How To Prioritize Your Finances
If you’re like most Americans, what you want to do and what you can do based on your current income are two different things and can be a struggle. However, before you allow yourself to get too overwhelmed, there are a few tips for putting your finances in order. Like with any lifestyle change, prioritizing your finances will take time, but once you have a basic plan in place, you can adjust it as needed without quitting it altogether.
First, plan a fund dedicated solely to emergencies.
Many people have that “emergency” credit card used for life’s unexpected surprises, such as car repairs, medical expenses, or a cushion for a particularly tight month of finances. I read a Chase Sapphire Preferred review that I liked, so that might be a suitable option. In addition to a credit card, it’s a good idea to also have savings stashed away for such expenses. Depending on your budget, save up at least $1,000 as your emergency savings to help combat those all-of-a-sudden costs.
How to implement: Cut back on dining out or monthly unused memberships or subscriptions and put this and any extra money towards your savings. You can also set up a certain amount from your paycheck to automatically be deposited into your savings every month, so you won’t miss it being gone.
Second, start tackling your debts.
Yes, it can be tricky to save and pay your debt at the same time, all while keeping to a budget, but it can be done. It requires discipline and consistency. Some people choose to pay off their debts with the highest interest rates first. Others decide to break their debts down from the smallest to highest amount and start with the lowest debt first. Whichever will make it easier for you to set up a plan and stick with it, choose that option and start slashing your debt.
How to implement: Make a spreadsheet listing all your debts, the amounts due, and the interest rates for each. Add a column for a due date for each debt to be paid off. Set automatic payments ahead of time that correlates with your chart and delete each debt as it’s paid off so you can visually see your financial wins.
Third, pay your taxes.
Paying taxes makes everyone groan, but they are a constant in life, so it’s best to pay in full and on time to avoid additional fees and notices from the IRS. If you’ve been feeling downtrodden by back-owed taxes, don’t ignore the problem. Explore your options. Programs like the IRS Fresh Start Initiative is a way to help people who are in debt and need a boost out. Professional tax relief services help individuals understand these types of benefits, and any downsides, and if they qualify for these types of programs.

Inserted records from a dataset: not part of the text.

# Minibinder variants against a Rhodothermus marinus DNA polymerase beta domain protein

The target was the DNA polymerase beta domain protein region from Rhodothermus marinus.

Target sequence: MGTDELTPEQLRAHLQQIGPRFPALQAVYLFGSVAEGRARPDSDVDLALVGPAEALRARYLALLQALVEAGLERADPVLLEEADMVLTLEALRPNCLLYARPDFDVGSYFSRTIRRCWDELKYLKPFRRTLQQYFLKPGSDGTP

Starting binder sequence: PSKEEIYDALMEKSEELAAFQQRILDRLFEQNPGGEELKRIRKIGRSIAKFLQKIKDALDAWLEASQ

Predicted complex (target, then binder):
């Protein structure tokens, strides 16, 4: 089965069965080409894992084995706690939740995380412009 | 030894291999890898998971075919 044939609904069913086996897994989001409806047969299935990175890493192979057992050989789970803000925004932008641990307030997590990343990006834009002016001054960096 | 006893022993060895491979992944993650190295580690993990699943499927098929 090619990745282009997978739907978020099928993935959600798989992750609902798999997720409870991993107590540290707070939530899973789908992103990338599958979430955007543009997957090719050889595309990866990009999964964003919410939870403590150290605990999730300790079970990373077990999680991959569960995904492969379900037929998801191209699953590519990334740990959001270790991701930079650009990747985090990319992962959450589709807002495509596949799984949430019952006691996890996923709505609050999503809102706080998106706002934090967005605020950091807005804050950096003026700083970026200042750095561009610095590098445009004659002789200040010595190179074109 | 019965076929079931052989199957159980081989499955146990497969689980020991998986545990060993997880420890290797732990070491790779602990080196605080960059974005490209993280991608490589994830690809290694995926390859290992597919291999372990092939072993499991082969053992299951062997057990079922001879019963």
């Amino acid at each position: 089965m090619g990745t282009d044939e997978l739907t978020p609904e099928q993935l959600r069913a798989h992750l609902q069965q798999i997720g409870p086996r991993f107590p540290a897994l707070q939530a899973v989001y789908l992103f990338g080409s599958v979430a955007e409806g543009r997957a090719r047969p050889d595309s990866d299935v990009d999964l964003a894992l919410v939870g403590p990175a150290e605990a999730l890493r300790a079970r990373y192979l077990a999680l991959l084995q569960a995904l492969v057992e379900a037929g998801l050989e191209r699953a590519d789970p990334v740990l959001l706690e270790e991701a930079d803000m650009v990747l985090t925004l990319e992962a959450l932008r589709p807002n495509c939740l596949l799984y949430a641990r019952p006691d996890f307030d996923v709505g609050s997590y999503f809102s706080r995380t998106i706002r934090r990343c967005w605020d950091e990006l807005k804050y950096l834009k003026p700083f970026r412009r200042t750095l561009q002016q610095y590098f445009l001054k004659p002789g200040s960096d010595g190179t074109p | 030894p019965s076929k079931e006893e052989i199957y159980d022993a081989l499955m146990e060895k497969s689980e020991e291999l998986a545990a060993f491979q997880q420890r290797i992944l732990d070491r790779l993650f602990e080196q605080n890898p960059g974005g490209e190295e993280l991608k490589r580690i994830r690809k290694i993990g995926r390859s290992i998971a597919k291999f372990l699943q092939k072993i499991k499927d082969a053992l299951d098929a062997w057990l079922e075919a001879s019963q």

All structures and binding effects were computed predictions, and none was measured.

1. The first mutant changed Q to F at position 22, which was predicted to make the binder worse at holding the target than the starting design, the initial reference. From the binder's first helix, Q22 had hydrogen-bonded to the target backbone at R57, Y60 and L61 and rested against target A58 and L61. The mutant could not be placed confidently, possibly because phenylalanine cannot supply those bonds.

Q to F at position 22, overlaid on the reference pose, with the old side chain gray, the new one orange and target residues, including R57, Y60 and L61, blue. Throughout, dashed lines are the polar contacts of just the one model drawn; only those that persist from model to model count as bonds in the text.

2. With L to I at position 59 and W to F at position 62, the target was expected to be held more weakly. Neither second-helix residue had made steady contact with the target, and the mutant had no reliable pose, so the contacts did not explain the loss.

Fourth, divide your “needs” from your “wants.”
Certain things like cable TV or a monthly magazine subscription may be so routine that they seem like “needs” when in reality, they are “wants.” List out every single monthly expense you have and put them in one of the two categories. A financial diet is similar to a health diet and you shouldn’t simply deprive yourself. Allow yourself a small splurge or two, but work it into your monthly budget, so you don’t get too far off track.
How to implement: Write down all your expenses and itemize them. Things like rent, electricity and groceries are needs. However, there are ways to cut costs even when it comes to necessities. Think about downgrading your living space. If you have a two-bedroom, but don’t actually need the extra space, rent a one-bedroom or studio instead. Plan a grocery list ahead of time to keep within your budget and to prevent any spontaneous purchases at the checkout line. When it comes to wants, cancel your monthly cable (this is usually between $30 and $100 per month!) and get something like a Google Chromecast.
With a one-time payment of about $30, it will save you a good amount in the long run. You’d be surprised how many extra costs add up over a month on things you don’t need or really even want at all.
You can take control of your money rather than feeling like it’s always controlling you. Prioritize your financial goals and make sure to check your progress (and any potential setbacks) week-to-week to ensure a successful plan.